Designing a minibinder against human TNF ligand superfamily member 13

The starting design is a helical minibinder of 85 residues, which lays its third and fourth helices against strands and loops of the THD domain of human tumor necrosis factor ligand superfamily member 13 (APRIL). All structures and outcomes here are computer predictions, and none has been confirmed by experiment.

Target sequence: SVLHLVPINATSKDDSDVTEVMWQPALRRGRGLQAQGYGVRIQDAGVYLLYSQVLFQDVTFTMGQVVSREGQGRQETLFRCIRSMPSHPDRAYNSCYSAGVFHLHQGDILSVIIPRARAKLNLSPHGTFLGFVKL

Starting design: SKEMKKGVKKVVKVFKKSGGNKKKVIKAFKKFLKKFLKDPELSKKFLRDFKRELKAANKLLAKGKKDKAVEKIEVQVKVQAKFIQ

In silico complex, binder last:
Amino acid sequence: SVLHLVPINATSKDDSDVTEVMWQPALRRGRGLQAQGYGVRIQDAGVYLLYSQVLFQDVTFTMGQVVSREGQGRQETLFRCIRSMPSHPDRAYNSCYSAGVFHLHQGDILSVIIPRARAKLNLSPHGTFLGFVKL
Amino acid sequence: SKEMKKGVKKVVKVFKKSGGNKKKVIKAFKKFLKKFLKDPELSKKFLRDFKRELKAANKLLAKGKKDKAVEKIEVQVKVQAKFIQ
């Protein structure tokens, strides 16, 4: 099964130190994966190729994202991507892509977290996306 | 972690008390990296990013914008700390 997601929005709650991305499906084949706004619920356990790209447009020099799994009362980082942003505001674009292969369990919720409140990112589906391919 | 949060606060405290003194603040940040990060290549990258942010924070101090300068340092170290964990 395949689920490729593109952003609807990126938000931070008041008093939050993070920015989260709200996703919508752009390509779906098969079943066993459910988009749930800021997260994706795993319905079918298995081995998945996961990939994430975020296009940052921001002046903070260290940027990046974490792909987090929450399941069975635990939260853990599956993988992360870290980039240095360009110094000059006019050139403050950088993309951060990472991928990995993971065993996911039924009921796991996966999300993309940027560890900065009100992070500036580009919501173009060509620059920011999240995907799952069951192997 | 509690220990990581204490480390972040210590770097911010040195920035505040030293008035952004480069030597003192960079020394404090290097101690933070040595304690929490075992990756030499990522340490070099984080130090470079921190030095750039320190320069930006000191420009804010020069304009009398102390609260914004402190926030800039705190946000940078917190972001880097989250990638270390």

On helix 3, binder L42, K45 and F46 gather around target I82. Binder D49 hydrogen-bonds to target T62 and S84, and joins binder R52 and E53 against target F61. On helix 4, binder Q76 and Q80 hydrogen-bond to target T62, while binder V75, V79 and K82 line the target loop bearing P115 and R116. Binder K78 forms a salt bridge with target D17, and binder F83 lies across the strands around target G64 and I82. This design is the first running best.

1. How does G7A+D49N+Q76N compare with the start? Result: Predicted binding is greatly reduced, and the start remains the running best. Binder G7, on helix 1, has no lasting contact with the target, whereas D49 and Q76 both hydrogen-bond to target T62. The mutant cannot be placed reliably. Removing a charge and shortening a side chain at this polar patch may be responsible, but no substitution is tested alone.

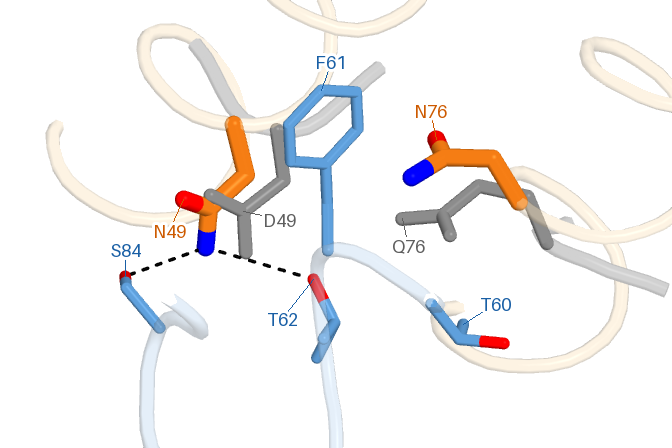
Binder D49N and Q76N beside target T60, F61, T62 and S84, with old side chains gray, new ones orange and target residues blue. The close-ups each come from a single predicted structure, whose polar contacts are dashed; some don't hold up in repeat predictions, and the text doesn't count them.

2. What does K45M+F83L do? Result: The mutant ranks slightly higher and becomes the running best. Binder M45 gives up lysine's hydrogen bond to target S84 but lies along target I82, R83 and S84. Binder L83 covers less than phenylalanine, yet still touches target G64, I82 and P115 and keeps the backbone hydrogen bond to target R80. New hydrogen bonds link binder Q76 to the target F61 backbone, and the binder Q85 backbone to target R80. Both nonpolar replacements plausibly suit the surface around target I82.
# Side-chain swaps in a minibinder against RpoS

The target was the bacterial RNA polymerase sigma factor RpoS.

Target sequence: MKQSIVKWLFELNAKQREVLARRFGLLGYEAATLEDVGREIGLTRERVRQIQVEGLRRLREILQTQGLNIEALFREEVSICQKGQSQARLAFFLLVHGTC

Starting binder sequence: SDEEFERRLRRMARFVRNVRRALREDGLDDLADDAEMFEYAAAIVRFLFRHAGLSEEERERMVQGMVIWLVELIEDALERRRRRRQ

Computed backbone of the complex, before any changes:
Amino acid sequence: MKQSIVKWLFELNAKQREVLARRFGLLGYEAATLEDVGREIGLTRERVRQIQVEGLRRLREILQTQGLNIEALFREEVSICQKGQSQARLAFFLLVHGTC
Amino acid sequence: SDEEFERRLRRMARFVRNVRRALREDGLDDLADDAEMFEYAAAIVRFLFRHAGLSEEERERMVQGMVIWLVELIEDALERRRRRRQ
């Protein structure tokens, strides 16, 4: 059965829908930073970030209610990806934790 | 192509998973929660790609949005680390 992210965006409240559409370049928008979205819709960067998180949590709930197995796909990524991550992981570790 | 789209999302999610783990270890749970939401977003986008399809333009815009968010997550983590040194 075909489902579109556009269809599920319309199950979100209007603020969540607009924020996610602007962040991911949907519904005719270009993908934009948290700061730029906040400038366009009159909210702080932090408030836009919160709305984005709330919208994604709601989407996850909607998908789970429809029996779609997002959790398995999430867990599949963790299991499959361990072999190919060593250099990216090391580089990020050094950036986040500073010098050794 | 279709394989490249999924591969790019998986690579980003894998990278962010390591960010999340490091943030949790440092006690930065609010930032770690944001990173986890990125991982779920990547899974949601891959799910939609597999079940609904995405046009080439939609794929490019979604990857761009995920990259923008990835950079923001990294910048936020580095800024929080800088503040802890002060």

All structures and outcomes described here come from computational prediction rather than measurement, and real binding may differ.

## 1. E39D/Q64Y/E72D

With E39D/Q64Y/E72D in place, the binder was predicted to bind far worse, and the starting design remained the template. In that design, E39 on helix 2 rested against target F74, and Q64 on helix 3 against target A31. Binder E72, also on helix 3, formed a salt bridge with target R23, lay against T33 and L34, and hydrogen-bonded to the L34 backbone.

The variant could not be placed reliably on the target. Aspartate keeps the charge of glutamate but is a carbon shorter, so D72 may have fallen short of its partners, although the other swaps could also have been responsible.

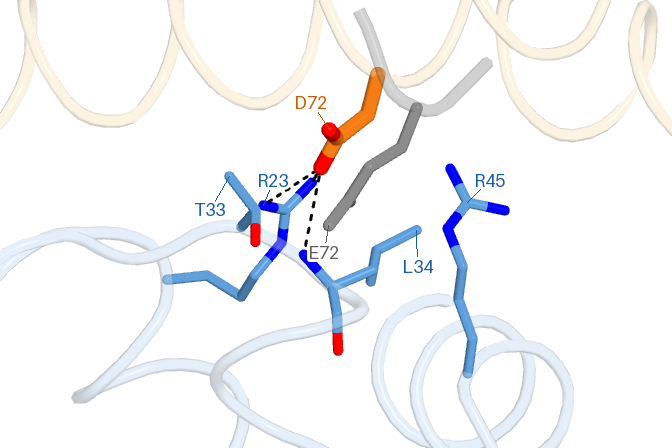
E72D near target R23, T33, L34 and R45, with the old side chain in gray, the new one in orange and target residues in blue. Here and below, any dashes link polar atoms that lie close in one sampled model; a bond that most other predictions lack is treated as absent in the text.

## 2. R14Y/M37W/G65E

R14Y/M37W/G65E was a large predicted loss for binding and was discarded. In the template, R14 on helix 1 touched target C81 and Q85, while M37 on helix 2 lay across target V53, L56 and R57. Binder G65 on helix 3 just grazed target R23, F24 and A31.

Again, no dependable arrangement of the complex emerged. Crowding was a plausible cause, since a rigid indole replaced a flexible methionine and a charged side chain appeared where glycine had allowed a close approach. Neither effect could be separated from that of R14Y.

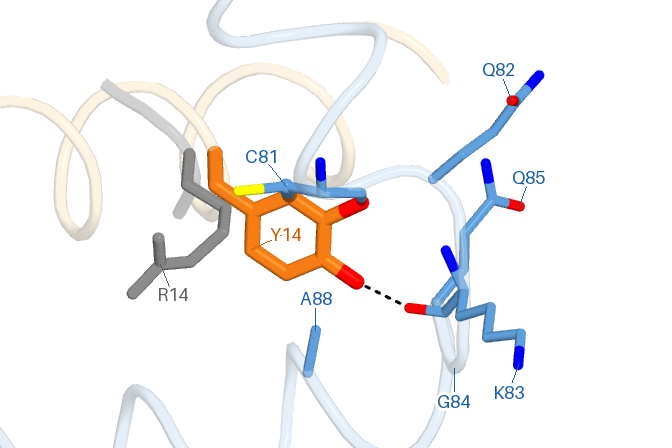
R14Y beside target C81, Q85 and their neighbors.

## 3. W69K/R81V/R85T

_ _ _ _

About this exercise
Each record must be repeated verbatim, and no picture may appear in the copy.

Output for this exercise
Designing a minibinder against human TNF ligand superfamily member 13

The starting design is a helical minibinder of 85 residues, which lays its third and fourth helices against strands and loops of the THD domain of human tumor necrosis factor ligand superfamily member 13 (APRIL). All structures and outcomes here are computer predictions, and none has been confirmed by experiment.

Target sequence: SVLHLVPINATSKDDSDVTEVMWQPALRRGRGLQAQGYGVRIQDAGVYLLYSQVLFQDVTFTMGQVVSREGQGRQETLFRCIRSMPSHPDRAYNSCYSAGVFHLHQGDILSVIIPRARAKLNLSPHGTFLGFVKL

Starting design: SKEMKKGVKKVVKVFKKSGGNKKKVIKAFKKFLKKFLKDPELSKKFLRDFKRELKAANKLLAKGKKDKAVEKIEVQVKVQAKFIQ

In silico complex, binder last:
Amino acid sequence: SVLHLVPINATSKDDSDVTEVMWQPALRRGRGLQAQGYGVRIQDAGVYLLYSQVLFQDVTFTMGQVVSREGQGRQETLFRCIRSMPSHPDRAYNSCYSAGVFHLHQGDILSVIIPRARAKLNLSPHGTFLGFVKL
Amino acid sequence: SKEMKKGVKKVVKVFKKSGGNKKKVIKAFKKFLKKFLKDPELSKKFLRDFKRELKAANKLLAKGKKDKAVEKIEVQVKVQAKFIQ
């Protein structure tokens, strides 16, 4: 099964130190994966190729994202991507892509977290996306 | 972690008390990296990013914008700390 997601929005709650991305499906084949706004619920356990790209447009020099799994009362980082942003505001674009292969369990919720409140990112589906391919 | 949060606060405290003194603040940040990060290549990258942010924070101090300068340092170290964990 395949689920490729593109952003609807990126938000931070008041008093939050993070920015989260709200996703919508752009390509779906098969079943066993459910988009749930800021997260994706795993319905079918298995081995998945996961990939994430975020296009940052921001002046903070260290940027990046974490792909987090929450399941069975635990939260853990599956993988992360870290980039240095360009110094000059006019050139403050950088993309951060990472991928990995993971065993996911039924009921796991996966999300993309940027560890900065009100992070500036580009919501173009060509620059920011999240995907799952069951192997 | 509690220990990581204490480390972040210590770097911010040195920035505040030293008035952004480069030597003192960079020394404090290097101690933070040595304690929490075992990756030499990522340490070099984080130090470079921190030095750039320190320069930006000191420009804010020069304009009398102390609260914004402190926030800039705190946000940078917190972001880097989250990638270390």

On helix 3, binder L42, K45 and F46 gather around target I82. Binder D49 hydrogen-bonds to target T62 and S84, and joins binder R52 and E53 against target F61. On helix 4, binder Q76 and Q80 hydrogen-bond to target T62, while binder V75, V79 and K82 line the target loop bearing P115 and R116. Binder K78 forms a salt bridge with target D17, and binder F83 lies across the strands around target G64 and I82. This design is the first running best.

1. How does G7A+D49N+Q76N compare with the start? Result: Predicted binding is greatly reduced, and the start remains the running best. Binder G7, on helix 1, has no lasting contact with the target, whereas D49 and Q76 both hydrogen-bond to target T62. The mutant cannot be placed reliably. Removing a charge and shortening a side chain at this polar patch may be responsible, but no substitution is tested alone.

Binder D49N and Q76N beside target T60, F61, T62 and S84, with old side chains gray, new ones orange and target residues blue. The close-ups each come from a single predicted structure, whose polar contacts are dashed; some don't hold up in repeat predictions, and the text doesn't count them.

2. What does K45M+F83L do? Result: The mutant ranks slightly higher and becomes the running best. Binder M45 gives up lysine's hydrogen bond to target S84 but lies along target I82, R83 and S84. Binder L83 covers less than phenylalanine, yet still touches target G64, I82 and P115 and keeps the backbone hydrogen bond to target R80. New hydrogen bonds link binder Q76 to the target F61 backbone, and the binder Q85 backbone to target R80. Both nonpolar replacements plausibly suit the surface around target I82.
# Side-chain swaps in a minibinder against RpoS

The target was the bacterial RNA polymerase sigma factor RpoS.

Target sequence: MKQSIVKWLFELNAKQREVLARRFGLLGYEAATLEDVGREIGLTRERVRQIQVEGLRRLREILQTQGLNIEALFREEVSICQKGQSQARLAFFLLVHGTC

Starting binder sequence: SDEEFERRLRRMARFVRNVRRALREDGLDDLADDAEMFEYAAAIVRFLFRHAGLSEEERERMVQGMVIWLVELIEDALERRRRRRQ

Computed backbone of the complex, before any changes:
Amino acid sequence: MKQSIVKWLFELNAKQREVLARRFGLLGYEAATLEDVGREIGLTRERVRQIQVEGLRRLREILQTQGLNIEALFREEVSICQKGQSQARLAFFLLVHGTC
Amino acid sequence: SDEEFERRLRRMARFVRNVRRALREDGLDDLADDAEMFEYAAAIVRFLFRHAGLSEEERERMVQGMVIWLVELIEDALERRRRRRQ
């Protein structure tokens, strides 16, 4: 059965829908930073970030209610990806934790 | 192509998973929660790609949005680390 992210965006409240559409370049928008979205819709960067998180949590709930197995796909990524991550992981570790 | 789209999302999610783990270890749970939401977003986008399809333009815009968010997550983590040194 075909489902579109556009269809599920319309199950979100209007603020969540607009924020996610602007962040991911949907519904005719270009993908934009948290700061730029906040400038366009009159909210702080932090408030836009919160709305984005709330919208994604709601989407996850909607998908789970429809029996779609997002959790398995999430867990599949963790299991499959361990072999190919060593250099990216090391580089990020050094950036986040500073010098050794 | 279709394989490249999924591969790019998986690579980003894998990278962010390591960010999340490091943030949790440092006690930065609010930032770690944001990173986890990125991982779920990547899974949601891959799910939609597999079940609904995405046009080439939609794929490019979604990857761009995920990259923008990835950079923001990294910048936020580095800024929080800088503040802890002060």

All structures and outcomes described here come from computational prediction rather than measurement, and real binding may differ.

## 1. E39D/Q64Y/E72D

With E39D/Q64Y/E72D in place, the binder was predicted to bind far worse, and the starting design remained the template. In that design, E39 on helix 2 rested against target F74, and Q64 on helix 3 against target A31. Binder E72, also on helix 3, formed a salt bridge with target R23, lay against T33 and L34, and hydrogen-bonded to the L34 backbone.

The variant could not be placed reliably on the target. Aspartate keeps the charge of glutamate but is a carbon shorter, so D72 may have fallen short of its partners, although the other swaps could also have been responsible.

E72D near target R23, T33, L34 and R45, with the old side chain in gray, the new one in orange and target residues in blue. Here and below, any dashes link polar atoms that lie close in one sampled model; a bond that most other predictions lack is treated as absent in the text.

## 2. R14Y/M37W/G65E

R14Y/M37W/G65E was a large predicted loss for binding and was discarded. In the template, R14 on helix 1 touched target C81 and Q85, while M37 on helix 2 lay across target V53, L56 and R57. Binder G65 on helix 3 just grazed target R23, F24 and A31.

Again, no dependable arrangement of the complex emerged. Crowding was a plausible cause, since a rigid indole replaced a flexible methionine and a charged side chain appeared where glycine had allowed a close approach. Neither effect could be separated from that of R14Y.

R14Y beside target C81, Q85 and their neighbors.

## 3. W69K/R81V/R85T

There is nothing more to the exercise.